Timpson: So what’s happening is that the devices are catching up, in terms of being able to do hardware-based cryptographic functions. So for devices that are closer to a computer, as far as capability, we’re already seeing certificates and private keys that are being generated for these devices. One example is the Plex media server. We’ve generated tens of millions of certificates embedded in Plex servers and devices that play back digital media, like movies and music and pictures. So when you log in to your Plex device, it’s trusted by the browser and you don’t get any warnings that there’s something wrong.
LW: How do mobile devices fit into this?
Timpson: Great question. Let’s take Android. So inside the Android operating system there’s a root store that’s very similar to the browser. These are roots of trust that are granted complete trust by the Android operating system. DigiCert roots are already trusted by your Android smart phone since the early releases of Android.
We, as a publicly trusted Certificate Authority, worked with Google and Android to embed our roots in those early releases. That’s actually the challenge that any publicly-trusted CA has in front of them. Before devices and operating systems and software gets made, you want to embed that root of trust up front. Not all the publicly-trusted CAs have good ubiquity.
LW: What can you point to that most affirms PKI will remain relevant as we move deeper into the Internet of Things?
Timpson: I’d say just how pervasive this technology is becoming. For instance, big companies like Google are saying we want everything to be encrypted by default. Where that’s coming from is that everyone is worried about keeping their information safe. And the way to keep your information safe is to encrypt.
There is a big push to say that all of our communications and transactions across the board should be encrypted. And there’s a desire to assure the authenticity of each of our conversations, so if you send me an email, I want to know it’s from the real Byron, and you want to know it’s from the real Dan. The good news is that we can do that with this technology, and we can apply it to IoT devices. We already are with many companies.
LW: How so? Beyond the web and IoT, how does PKI come into play?
Timpson: Let’s use email as an example. I can cryptographically sign my email with a certificate. And you, in turn, can say, ‘Oh, here is a message from Dan Timpson, CTO of DigiCert, and I know it’s from him because I can verify it cryptographically.’

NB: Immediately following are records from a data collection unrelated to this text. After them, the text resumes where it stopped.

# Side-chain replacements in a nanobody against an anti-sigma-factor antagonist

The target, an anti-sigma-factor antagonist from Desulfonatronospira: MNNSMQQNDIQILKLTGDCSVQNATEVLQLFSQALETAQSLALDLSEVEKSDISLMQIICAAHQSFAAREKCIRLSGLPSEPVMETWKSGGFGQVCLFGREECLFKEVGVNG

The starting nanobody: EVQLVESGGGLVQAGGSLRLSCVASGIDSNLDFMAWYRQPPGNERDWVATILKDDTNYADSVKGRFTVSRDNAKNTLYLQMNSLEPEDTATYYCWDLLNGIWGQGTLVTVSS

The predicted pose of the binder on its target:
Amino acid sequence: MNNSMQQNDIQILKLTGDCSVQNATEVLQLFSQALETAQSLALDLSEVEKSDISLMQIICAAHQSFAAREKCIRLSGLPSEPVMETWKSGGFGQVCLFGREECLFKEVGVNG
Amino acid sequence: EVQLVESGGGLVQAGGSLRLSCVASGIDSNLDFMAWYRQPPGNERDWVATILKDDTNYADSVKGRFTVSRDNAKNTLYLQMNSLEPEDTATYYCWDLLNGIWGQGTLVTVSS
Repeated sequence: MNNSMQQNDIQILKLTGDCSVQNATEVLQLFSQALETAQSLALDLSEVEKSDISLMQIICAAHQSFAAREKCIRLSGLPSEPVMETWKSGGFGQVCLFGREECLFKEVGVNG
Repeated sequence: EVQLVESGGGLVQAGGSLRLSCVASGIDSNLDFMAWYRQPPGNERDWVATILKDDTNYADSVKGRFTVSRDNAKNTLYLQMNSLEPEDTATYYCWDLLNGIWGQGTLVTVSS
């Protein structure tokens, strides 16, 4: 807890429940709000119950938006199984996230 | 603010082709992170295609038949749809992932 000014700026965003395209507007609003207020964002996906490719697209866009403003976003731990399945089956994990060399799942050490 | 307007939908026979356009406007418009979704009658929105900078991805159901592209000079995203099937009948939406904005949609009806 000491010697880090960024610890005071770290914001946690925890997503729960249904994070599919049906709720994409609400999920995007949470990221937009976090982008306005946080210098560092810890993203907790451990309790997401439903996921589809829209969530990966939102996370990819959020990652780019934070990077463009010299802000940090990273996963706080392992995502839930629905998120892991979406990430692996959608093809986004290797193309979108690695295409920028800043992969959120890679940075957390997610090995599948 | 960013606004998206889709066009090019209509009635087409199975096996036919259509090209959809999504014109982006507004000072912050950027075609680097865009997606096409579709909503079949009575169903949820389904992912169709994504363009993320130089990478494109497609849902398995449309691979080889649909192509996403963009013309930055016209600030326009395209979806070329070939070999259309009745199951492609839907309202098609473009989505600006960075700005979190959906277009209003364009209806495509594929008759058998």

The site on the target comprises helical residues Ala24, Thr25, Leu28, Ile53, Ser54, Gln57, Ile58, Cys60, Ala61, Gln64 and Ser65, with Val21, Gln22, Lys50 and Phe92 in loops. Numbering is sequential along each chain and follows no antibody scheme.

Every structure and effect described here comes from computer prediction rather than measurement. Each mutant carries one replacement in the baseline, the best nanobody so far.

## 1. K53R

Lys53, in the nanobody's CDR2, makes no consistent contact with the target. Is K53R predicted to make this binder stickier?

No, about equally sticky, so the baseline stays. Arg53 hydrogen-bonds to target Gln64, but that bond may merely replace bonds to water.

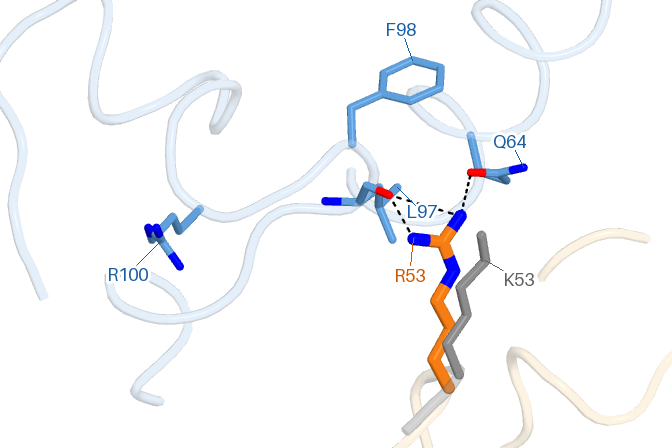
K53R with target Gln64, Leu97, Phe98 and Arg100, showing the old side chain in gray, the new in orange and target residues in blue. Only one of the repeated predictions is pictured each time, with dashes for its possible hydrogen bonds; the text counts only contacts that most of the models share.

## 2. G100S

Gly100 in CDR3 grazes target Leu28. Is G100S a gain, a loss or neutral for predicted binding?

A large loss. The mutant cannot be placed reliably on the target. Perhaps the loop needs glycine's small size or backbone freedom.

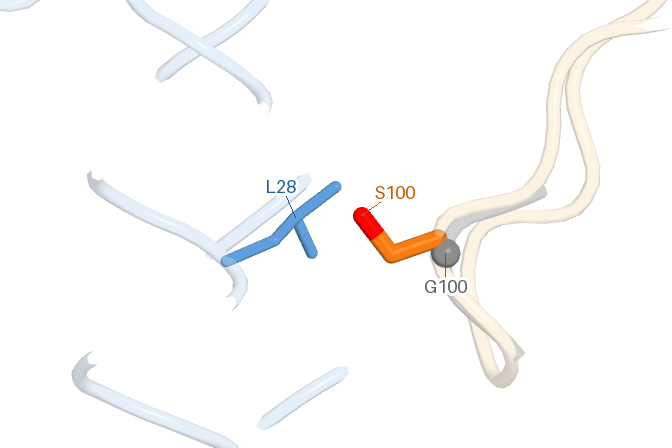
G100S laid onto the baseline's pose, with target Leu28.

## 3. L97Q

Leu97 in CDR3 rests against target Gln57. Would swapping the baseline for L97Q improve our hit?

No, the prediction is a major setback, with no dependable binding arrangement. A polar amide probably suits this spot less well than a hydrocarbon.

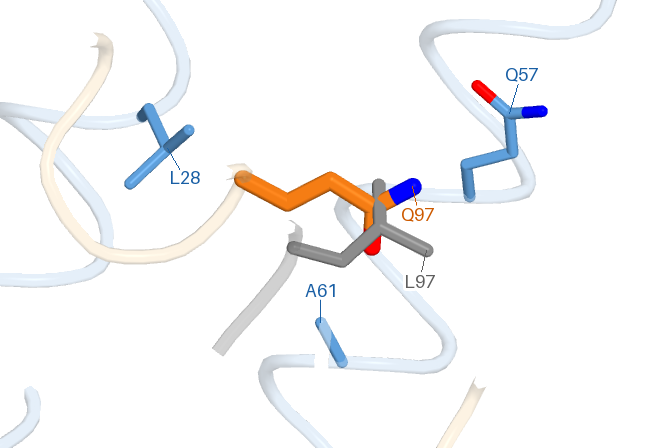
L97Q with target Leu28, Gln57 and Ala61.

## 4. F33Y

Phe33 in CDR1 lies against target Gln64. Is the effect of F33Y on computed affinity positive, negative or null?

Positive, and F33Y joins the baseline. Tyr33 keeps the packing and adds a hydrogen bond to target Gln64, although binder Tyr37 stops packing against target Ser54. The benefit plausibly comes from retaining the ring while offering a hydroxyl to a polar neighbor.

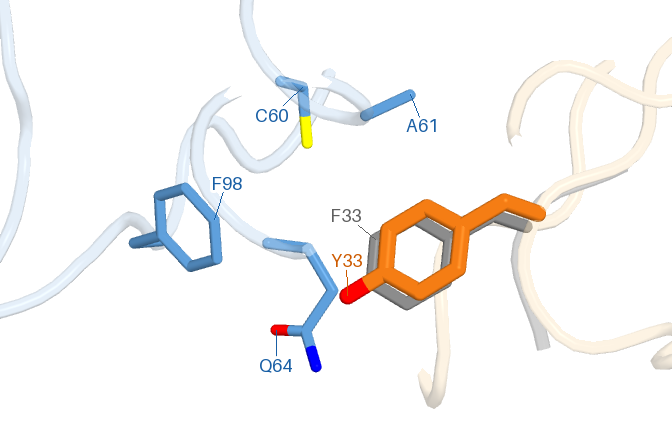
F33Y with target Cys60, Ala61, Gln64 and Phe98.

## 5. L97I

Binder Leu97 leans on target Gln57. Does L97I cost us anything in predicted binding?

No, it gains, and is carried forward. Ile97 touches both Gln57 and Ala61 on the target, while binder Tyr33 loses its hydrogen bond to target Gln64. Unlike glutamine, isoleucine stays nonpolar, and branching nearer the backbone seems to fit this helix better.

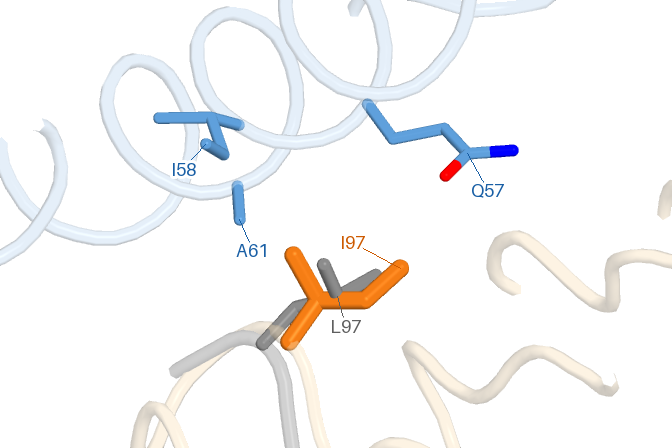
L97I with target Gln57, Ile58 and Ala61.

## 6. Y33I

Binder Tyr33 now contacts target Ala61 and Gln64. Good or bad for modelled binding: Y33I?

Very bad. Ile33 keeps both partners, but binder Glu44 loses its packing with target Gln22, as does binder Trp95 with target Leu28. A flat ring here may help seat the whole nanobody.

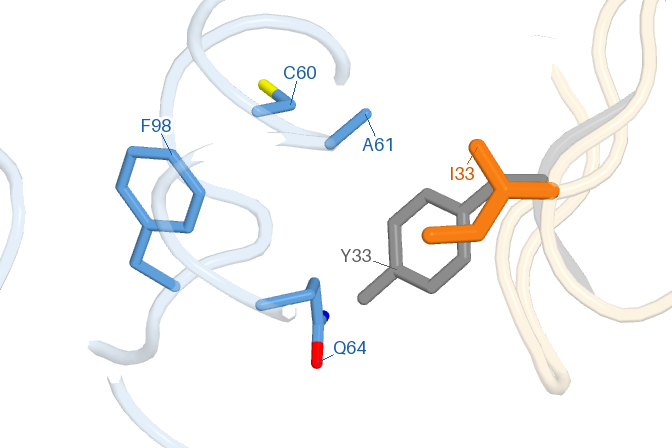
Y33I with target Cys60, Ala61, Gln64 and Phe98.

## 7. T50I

Another quick example is in your Android phone. If you open an app that you bought off the Google Play Store, you can know that Google and Android have a system through Google Play that only allows you to download and use an app that is cryptographically signed, from a code signing certificate, so that your operating system implicitly trusts it. In the case of an application that isn’t signed, users receive a warning that advises them against downloading the app. In this way, Google and Android are using PKI in the background to provide assurances and protections to their users.
So that really comes back to PKI as the building block. The trust ecosystem is the tool and the software all working together to give you this seamless thread of security, whether it’s an email or an online transaction or, an interaction with your new shiny Internet of Things device. They’ll all have that in common.
LW: So some of this is actually already is going on when I go to my Gmail inbox on my Samsung S8?
Timpson: Yes, that’s right. In fact, Google is now giving priority to sites that do HTTPS, or secured by default. They’re actually indexing them and giving them more weight in search results. And on email, depending on what you’re using your Gmail or something else, you can get indicators inside that say, ‘Oh look, this email is cryptographically signed or is actually encrypted.’ All of this is happening already.